As we stated in our prior Alert, we expected to see “much comment and criticism”.  That criticism was applied very promptly, and in response to the most obvious deficiency—the taxation of these awards granted by privately held companies for which no public market is available for recipients to sell shares in order to cover their tax liabilities—the Act was revised to introduce the concept of “qualified stock” for compensatory stock awards to employees.

Under the Act, qualified stock is any stock in a corporation if the stock is received by an employee of the corporation through the exercise of an option or settlement of a restricted stock unit that was awarded in connection with the employee’s performance of services for the employer and was granted at a time when the employer is an “eligible corporation”.   In order to qualify as an eligible corporation for a given calendar year, the employer’s stock must not have been publicly traded in any year preceding the year of the grant of the award and the corporation must make the grant under a written plan under which not less than 80 percent of all employees providing services to the employer in the United States are actually granted options or RSUs in the same calendar year that possess the same rights and privileges.  This 80% annual grant threshold is quite impractical, since not even companies that grant compensatory stock awards to all of their employees (such as many Silicon Valley startups) make such grants in a single calendar year.

If all of the various requirements are satisfied, including the making of an election by the employee to have this treatment apply, qualified stock is not taxed until the earliest of the following events: (1) the date that the stock first becomes transferable, (2) the date that the employee becomes ineligible to receive the benefit (as described further in the next paragraph), (3) the date that any stock of the employer becomes publicly traded on an established securities market, (4) the date that the employee revokes his or her election, or (5) the fifth anniversary of the date that the stock first becomes transferable or is no longer subject to a substantial risk of forfeiture.  Since the deferral of taxation is intended to remove a potential burden for employees holding illiquid stock, the proposed law contains restrictions on employers from repurchasing their own shares as a means of providing employees with a mechanism to monetize their stock awards.

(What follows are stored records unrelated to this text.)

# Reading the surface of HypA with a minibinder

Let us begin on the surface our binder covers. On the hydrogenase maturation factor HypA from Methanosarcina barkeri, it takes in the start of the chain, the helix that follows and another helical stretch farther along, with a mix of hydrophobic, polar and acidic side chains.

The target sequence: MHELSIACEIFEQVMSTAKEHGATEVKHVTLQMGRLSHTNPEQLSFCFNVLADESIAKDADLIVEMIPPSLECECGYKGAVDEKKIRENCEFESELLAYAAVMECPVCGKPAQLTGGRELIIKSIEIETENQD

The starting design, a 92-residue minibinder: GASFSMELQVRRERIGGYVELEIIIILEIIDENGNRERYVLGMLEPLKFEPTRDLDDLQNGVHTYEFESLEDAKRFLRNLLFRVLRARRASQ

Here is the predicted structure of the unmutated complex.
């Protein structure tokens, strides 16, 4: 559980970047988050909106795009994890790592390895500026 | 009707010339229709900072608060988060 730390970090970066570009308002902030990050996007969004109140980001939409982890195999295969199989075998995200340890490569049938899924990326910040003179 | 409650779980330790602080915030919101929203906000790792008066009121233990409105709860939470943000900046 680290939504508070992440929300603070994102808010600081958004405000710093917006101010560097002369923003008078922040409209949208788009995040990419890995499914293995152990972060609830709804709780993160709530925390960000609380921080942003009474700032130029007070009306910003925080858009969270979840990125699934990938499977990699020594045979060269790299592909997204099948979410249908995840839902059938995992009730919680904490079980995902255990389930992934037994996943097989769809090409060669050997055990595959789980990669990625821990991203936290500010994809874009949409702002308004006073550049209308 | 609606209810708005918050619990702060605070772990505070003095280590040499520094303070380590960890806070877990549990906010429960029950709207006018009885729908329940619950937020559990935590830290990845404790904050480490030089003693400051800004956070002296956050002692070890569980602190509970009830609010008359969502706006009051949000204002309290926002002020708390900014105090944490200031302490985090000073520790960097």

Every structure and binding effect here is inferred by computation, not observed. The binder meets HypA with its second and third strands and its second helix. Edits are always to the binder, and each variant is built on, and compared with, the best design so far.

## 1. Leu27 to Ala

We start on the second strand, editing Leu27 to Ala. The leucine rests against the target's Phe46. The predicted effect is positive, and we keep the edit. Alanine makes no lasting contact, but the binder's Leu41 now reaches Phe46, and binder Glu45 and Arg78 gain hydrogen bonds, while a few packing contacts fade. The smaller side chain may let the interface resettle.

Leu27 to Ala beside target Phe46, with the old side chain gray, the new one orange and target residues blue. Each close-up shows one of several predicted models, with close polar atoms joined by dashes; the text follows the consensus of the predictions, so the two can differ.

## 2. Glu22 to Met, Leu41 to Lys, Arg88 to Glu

One technical note:  Last week’s legislation proposed to limit the definition of “substantial risk of forfeiture” to the performance of substantial future services in the context of nonqualified deferred compensation (new proposed Section 409B).  Since the concept of “qualified stock” is being introduced as an amendment to a different section of the Internal Revenue Code (Section 83), we would expect that the established (and broader) definition of “substantial risk of forfeiture” already found in Section 83 would apply.  What this means, for example, is that the need to achieve bona fide performance goals could also qualify as a substantial risk of forfeiture and therefore delay income taxation.

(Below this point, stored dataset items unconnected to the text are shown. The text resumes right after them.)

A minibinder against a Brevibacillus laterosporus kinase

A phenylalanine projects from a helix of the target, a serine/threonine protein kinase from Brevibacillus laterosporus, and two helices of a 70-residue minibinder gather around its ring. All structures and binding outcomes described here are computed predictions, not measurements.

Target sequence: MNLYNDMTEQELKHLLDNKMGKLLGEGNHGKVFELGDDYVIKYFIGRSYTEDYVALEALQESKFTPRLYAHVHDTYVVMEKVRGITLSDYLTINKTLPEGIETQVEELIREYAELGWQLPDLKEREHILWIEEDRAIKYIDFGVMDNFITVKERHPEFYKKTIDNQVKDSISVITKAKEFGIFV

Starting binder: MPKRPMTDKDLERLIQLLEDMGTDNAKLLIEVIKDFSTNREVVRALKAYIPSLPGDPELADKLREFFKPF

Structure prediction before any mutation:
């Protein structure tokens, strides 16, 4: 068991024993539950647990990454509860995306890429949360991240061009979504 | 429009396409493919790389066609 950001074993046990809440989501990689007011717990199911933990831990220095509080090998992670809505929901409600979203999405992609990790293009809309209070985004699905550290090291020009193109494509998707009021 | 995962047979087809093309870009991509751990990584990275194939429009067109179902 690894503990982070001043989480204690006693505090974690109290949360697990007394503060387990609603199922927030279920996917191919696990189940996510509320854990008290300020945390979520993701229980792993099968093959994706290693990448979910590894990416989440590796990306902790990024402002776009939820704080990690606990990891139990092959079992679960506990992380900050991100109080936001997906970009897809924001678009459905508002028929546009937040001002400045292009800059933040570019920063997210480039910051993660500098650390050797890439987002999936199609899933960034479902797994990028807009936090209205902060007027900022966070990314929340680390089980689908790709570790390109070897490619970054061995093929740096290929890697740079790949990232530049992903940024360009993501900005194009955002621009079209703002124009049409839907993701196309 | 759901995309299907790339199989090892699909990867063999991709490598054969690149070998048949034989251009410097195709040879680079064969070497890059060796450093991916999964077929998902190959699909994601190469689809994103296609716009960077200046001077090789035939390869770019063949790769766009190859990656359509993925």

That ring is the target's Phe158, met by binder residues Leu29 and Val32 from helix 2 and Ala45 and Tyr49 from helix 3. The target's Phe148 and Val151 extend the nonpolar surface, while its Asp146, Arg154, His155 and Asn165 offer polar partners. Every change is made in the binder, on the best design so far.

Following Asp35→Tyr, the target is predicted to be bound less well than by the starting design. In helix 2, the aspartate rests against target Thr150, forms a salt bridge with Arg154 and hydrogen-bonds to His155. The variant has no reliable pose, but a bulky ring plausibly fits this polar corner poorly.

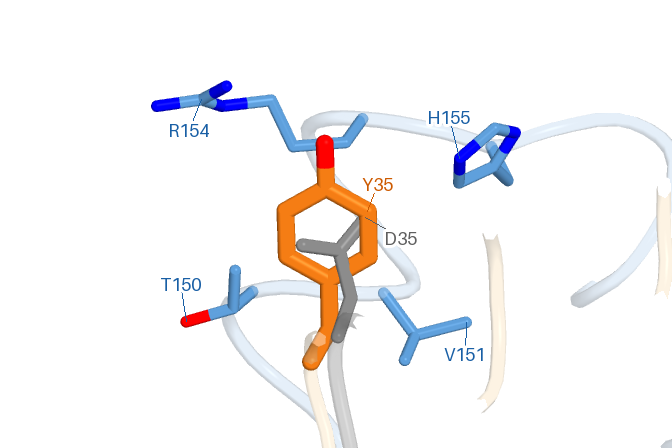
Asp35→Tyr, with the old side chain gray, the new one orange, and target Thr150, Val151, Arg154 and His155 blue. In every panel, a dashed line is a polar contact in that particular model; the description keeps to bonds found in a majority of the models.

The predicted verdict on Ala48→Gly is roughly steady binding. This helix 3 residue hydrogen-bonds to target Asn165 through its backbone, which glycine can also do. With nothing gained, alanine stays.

Not all employees are eligible to receive this tax benefit.  The limits on participation are broader than comparable provisions of current law governing incentive stock options or Section 423 employee stock purchase plans.  Under this version of the legislation, the favorable tax treatment for qualified stock is not available to any person who is serving, or has ever served, as the employer’s chief executive officer or chief financial officer, (including certain family members of the CEO or CFO), is a 1% owner of the employer, or at any time in the preceding 10 years has been one of the 4 most highly compensated officers of the employer.

These proposed provisions would generally become effective for options exercised and RSUs settled after December 31, 2017.  Since, if enacted as presently drafted, these provisions could apply to options and RSUs that have already been granted and are presently outstanding, the transition rules should prove to be especially challenging to draft and administer.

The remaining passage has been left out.